Whenever a line of the data below holds the string "lower", copy that line.
---- Provided material
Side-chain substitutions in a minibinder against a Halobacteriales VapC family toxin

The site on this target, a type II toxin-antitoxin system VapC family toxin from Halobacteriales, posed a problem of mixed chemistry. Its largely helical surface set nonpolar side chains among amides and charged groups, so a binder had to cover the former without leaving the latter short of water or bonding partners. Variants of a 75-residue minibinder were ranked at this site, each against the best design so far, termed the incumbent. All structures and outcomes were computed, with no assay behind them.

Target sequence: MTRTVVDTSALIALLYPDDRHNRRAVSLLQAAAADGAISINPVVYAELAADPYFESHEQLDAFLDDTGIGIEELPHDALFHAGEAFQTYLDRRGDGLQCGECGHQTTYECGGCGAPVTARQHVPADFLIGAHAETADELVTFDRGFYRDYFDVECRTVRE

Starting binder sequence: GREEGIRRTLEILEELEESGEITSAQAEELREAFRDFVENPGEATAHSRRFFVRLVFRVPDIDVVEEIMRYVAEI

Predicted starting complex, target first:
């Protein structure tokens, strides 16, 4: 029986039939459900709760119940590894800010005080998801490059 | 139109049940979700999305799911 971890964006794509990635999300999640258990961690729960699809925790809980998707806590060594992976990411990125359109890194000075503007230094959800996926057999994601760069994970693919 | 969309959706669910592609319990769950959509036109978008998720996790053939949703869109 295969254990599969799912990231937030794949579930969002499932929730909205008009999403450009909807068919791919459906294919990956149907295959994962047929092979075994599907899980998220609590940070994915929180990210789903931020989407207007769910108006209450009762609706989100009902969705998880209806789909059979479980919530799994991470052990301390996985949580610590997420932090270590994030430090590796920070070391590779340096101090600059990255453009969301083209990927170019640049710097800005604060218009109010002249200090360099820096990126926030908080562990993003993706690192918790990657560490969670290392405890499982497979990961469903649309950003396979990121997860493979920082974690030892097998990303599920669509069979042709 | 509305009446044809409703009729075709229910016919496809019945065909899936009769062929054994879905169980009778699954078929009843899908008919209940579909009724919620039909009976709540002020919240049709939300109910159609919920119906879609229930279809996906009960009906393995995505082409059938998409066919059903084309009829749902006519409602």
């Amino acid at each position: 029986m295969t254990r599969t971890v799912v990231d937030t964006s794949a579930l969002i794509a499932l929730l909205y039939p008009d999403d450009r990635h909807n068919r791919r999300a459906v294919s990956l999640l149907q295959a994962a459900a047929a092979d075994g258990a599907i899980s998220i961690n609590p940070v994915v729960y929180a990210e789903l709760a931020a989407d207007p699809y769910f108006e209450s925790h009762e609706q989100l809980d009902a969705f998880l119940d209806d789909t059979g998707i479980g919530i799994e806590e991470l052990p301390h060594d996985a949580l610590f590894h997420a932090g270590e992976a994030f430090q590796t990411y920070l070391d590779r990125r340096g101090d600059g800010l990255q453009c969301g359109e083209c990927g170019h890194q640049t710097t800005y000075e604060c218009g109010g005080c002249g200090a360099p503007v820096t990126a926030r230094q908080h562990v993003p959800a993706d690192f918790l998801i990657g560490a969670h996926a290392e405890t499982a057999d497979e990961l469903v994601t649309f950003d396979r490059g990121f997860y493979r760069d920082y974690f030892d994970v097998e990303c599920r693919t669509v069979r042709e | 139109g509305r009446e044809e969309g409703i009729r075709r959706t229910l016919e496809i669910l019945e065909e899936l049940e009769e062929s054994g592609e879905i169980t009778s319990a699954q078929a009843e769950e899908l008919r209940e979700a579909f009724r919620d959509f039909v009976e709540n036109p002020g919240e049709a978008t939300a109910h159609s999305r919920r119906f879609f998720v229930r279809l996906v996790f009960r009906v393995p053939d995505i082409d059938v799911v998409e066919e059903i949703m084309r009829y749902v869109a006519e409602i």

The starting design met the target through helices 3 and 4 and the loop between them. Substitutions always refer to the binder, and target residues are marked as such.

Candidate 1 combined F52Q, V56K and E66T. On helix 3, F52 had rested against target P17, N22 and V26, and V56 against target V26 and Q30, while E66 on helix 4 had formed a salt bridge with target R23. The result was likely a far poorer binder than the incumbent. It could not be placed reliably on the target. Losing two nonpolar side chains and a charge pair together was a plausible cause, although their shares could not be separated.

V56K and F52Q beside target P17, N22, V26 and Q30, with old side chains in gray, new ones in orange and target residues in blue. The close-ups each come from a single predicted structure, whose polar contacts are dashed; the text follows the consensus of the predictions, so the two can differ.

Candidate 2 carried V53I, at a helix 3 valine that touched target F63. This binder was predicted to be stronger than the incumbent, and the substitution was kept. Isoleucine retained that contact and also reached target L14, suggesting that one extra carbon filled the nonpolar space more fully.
--------
---- Provided material
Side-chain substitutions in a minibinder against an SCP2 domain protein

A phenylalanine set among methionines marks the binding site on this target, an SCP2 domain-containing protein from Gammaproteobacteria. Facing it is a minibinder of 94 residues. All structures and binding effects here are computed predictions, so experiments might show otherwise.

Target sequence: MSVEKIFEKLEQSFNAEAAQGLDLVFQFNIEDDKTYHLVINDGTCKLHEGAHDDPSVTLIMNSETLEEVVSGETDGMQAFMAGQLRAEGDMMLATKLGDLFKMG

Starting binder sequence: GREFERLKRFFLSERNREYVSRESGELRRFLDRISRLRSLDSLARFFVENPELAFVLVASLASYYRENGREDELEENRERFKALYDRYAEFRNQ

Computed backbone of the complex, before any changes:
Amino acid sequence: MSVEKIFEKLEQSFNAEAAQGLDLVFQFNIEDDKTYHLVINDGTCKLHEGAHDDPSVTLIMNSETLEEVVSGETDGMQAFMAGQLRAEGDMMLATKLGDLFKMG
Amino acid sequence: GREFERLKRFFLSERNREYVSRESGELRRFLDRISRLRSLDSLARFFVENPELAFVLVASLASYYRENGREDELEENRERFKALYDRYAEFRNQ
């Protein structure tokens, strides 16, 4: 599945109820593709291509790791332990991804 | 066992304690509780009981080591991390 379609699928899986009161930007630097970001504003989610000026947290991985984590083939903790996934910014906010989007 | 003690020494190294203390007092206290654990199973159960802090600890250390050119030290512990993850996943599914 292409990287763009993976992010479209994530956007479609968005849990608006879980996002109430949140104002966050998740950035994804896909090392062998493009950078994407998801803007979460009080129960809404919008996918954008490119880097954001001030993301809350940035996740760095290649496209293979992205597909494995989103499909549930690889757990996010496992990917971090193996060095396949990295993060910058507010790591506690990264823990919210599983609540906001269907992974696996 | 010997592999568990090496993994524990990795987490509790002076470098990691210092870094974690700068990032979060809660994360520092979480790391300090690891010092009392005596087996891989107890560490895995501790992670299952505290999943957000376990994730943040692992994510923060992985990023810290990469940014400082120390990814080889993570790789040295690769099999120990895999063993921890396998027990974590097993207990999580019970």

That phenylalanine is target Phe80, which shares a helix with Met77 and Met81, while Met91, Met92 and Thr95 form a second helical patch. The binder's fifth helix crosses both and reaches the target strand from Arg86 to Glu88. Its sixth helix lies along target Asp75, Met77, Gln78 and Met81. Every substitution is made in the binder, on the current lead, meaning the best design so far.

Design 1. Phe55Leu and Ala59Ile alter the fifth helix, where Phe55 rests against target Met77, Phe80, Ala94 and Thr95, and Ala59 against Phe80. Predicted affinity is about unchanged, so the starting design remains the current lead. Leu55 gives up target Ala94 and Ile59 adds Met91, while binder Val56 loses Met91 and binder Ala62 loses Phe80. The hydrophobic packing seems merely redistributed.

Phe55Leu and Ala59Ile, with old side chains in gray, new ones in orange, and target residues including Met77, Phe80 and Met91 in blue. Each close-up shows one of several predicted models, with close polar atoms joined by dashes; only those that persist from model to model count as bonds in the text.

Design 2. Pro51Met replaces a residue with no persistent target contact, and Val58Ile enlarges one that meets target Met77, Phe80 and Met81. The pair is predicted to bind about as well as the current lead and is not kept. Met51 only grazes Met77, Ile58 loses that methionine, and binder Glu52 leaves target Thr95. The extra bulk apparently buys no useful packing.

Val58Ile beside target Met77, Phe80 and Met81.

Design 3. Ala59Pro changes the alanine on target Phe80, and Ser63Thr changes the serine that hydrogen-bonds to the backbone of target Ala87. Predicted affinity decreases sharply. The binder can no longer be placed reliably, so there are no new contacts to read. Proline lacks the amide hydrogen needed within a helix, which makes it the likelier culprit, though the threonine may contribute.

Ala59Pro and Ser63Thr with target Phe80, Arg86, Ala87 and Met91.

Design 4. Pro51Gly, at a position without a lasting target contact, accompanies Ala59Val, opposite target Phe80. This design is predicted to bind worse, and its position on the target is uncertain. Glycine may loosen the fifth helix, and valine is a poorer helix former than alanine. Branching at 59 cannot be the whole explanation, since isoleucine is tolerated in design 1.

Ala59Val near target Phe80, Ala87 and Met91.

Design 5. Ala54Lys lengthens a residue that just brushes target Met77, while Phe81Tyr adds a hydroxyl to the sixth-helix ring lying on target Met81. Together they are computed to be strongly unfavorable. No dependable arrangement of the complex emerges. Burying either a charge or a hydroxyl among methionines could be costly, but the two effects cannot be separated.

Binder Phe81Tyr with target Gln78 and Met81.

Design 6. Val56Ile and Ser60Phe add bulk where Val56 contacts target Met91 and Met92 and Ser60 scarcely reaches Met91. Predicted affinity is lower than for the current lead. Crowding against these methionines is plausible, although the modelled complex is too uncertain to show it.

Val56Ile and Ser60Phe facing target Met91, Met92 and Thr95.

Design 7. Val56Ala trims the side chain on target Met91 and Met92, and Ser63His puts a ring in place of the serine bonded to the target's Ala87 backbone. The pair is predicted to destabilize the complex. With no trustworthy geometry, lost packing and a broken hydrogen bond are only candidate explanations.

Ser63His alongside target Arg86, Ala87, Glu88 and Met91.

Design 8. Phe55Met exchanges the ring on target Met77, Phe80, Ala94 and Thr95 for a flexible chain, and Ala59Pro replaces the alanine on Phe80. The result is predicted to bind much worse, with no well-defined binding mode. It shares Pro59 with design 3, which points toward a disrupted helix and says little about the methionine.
--------
---- Provided material
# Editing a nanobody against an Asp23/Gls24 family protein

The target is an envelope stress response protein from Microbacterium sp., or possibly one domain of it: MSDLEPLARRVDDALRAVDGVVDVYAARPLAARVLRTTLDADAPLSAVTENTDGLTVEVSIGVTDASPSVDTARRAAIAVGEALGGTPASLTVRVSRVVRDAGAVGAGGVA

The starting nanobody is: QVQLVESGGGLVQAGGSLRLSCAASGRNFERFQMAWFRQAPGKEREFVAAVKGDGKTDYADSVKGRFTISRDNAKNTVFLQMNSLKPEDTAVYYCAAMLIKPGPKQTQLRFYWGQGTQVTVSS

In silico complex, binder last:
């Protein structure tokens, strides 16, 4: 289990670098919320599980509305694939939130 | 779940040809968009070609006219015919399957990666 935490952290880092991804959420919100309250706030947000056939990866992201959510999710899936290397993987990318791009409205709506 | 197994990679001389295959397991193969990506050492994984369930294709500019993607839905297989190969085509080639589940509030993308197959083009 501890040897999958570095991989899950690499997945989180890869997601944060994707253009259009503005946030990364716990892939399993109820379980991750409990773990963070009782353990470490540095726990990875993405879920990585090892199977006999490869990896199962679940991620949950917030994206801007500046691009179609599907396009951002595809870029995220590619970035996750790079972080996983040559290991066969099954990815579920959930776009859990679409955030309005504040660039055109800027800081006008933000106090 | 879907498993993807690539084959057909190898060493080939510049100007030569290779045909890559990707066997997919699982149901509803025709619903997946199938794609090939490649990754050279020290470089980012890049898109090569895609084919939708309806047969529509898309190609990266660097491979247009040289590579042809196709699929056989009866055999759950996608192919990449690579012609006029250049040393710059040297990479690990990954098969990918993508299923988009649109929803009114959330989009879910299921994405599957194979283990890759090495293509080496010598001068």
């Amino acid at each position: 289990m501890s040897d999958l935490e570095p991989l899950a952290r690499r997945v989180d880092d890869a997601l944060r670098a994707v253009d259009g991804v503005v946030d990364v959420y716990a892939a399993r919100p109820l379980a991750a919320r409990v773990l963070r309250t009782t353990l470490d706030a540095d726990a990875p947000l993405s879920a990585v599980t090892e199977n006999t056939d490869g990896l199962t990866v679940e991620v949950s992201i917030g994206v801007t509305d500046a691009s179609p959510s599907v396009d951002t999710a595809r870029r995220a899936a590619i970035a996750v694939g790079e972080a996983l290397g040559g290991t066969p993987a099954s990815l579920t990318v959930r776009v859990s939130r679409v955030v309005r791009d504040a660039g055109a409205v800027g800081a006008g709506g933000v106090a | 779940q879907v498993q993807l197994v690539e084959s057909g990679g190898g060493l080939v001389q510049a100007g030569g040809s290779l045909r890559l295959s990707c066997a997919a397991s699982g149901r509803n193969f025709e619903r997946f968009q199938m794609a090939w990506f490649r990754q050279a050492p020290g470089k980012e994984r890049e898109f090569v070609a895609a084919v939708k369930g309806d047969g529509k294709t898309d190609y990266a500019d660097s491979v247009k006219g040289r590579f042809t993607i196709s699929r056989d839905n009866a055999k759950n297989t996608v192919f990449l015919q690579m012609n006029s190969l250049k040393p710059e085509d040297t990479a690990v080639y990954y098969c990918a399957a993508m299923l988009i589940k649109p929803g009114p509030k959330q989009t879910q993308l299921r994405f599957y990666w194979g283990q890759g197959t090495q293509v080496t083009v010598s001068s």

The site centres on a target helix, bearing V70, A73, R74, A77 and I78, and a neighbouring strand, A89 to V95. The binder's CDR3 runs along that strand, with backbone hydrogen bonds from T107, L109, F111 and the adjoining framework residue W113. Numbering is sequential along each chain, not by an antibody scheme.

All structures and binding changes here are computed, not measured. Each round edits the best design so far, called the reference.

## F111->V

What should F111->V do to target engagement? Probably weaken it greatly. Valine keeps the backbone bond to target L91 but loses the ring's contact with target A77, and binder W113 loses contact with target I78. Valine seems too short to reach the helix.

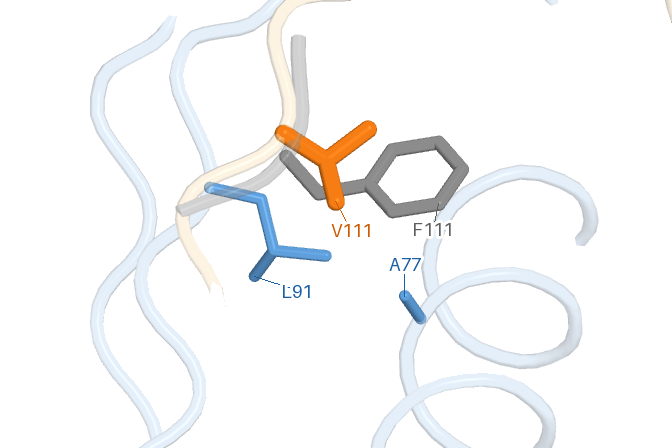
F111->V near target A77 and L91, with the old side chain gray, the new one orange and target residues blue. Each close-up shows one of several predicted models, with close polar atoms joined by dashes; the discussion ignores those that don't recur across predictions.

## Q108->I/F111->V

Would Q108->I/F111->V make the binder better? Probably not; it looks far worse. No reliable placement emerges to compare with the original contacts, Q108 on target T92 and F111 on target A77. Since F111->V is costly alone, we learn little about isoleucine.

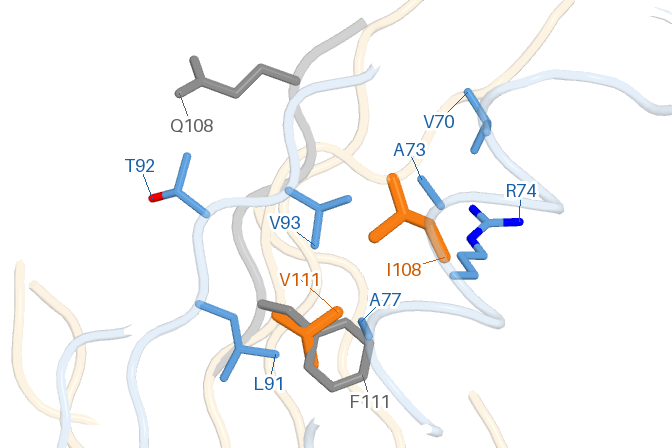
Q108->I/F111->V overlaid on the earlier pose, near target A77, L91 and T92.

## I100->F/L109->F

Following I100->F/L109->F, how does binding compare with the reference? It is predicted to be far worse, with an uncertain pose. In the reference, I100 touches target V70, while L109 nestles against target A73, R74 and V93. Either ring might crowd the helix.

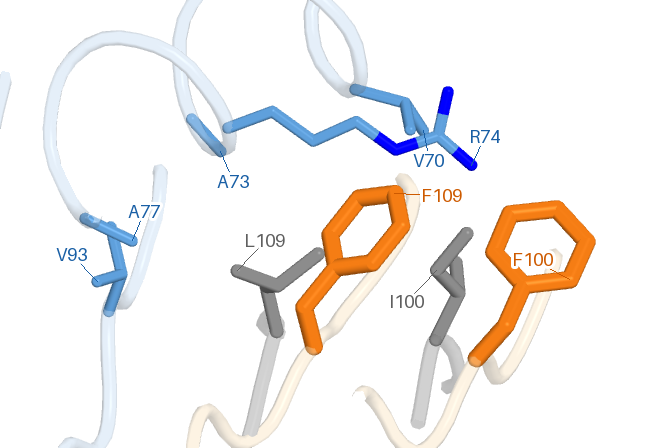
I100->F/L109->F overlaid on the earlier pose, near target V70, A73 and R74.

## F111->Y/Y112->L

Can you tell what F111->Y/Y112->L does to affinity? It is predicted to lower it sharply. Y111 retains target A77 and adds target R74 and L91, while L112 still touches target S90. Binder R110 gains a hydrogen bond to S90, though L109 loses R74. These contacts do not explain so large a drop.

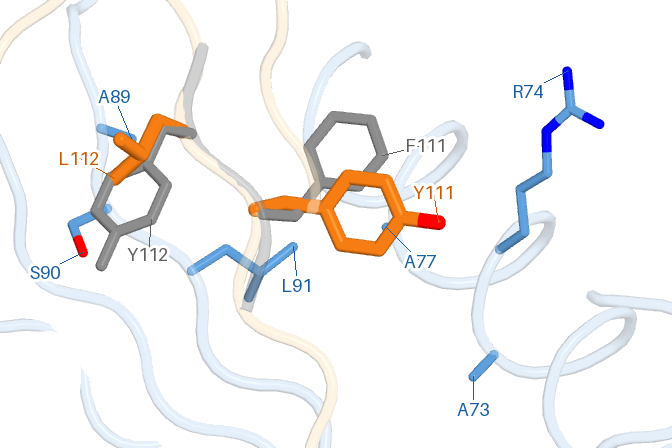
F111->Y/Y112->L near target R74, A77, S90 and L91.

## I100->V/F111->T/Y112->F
--------
• [Exercise result]:
Design 6. Val56Ile and Ser60Phe add bulk where Val56 contacts target Met91 and Met92 and Ser60 scarcely reaches Met91. Predicted affinity is lower than for the current lead. Crowding against these methionines is plausible, although the modelled complex is too uncertain to show it.
Can you tell what F111->Y/Y112->L does to affinity? It is predicted to lower it sharply. Y111 retains target A77 and adds target R74 and L91, while L112 still touches target S90. Binder R110 gains a hydrogen bond to S90, though L109 loses R74. These contacts do not explain so large a drop.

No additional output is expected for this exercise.